## What is required
The answer must consist of every line in the data that contains "QAADIELSDDDRELAQVLRRLRARNPSAEFDGNAESLFKLIFGRPFDPDSEADRAFYERYFLQ".

• • • •

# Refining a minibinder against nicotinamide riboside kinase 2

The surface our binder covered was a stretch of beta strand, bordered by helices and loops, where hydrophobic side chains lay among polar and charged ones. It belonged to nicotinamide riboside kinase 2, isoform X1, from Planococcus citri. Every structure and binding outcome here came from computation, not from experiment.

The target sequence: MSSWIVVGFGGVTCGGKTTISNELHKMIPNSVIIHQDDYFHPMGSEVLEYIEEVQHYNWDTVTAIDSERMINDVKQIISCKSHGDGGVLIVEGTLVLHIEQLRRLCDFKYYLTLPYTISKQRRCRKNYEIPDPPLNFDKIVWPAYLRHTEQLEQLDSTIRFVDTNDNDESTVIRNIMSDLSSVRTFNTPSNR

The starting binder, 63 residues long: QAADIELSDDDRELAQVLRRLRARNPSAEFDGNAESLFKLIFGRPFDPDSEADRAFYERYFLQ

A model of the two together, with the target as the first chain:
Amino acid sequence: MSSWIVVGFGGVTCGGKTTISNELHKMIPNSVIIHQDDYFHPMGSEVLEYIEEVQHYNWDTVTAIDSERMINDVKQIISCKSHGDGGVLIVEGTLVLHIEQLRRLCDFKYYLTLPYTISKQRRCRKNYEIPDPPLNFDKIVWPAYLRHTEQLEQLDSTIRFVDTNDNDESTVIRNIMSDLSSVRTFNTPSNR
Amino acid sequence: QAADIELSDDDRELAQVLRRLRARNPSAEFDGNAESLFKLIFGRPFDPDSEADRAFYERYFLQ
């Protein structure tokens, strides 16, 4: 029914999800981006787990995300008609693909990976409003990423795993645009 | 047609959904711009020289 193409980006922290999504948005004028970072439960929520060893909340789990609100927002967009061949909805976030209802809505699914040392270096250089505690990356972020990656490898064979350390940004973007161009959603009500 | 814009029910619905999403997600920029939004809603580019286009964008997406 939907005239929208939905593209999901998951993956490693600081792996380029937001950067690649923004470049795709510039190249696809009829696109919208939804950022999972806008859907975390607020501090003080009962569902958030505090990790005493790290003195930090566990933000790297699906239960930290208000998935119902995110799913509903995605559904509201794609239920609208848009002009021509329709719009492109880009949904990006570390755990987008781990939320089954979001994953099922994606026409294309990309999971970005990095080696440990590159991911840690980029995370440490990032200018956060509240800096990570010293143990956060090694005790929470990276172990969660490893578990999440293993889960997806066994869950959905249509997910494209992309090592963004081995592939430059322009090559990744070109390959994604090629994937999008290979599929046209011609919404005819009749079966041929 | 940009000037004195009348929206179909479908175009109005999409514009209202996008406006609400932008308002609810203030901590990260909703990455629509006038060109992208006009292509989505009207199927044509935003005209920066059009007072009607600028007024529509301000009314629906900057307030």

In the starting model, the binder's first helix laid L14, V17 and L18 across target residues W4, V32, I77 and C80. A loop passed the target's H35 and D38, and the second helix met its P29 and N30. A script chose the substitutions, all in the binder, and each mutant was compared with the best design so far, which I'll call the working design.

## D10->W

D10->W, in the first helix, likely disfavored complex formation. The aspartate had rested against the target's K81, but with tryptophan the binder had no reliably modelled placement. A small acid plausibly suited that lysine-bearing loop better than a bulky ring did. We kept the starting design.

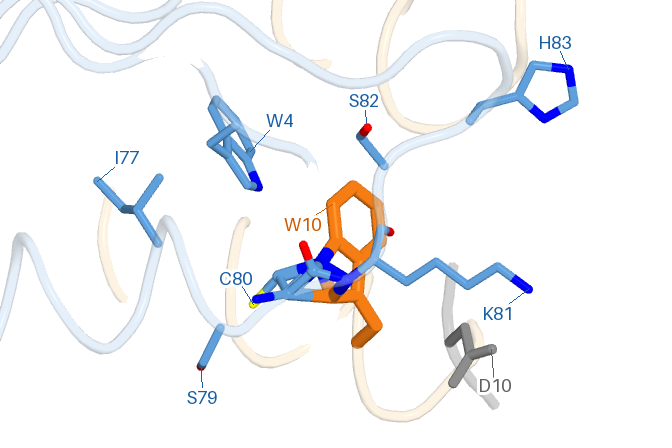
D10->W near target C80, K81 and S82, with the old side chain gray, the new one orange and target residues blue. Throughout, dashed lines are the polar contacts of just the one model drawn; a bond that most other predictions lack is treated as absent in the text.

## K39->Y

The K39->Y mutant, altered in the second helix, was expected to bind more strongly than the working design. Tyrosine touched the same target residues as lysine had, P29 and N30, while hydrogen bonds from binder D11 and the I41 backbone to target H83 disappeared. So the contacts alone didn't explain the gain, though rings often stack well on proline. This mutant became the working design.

• • • •

## Problem solution
The starting binder, 63 residues long: QAADIELSDDDRELAQVLRRLRARNPSAEFDGNAESLFKLIFGRPFDPDSEADRAFYERYFLQ
Amino acid sequence: QAADIELSDDDRELAQVLRRLRARNPSAEFDGNAESLFKLIFGRPFDPDSEADRAFYERYFLQ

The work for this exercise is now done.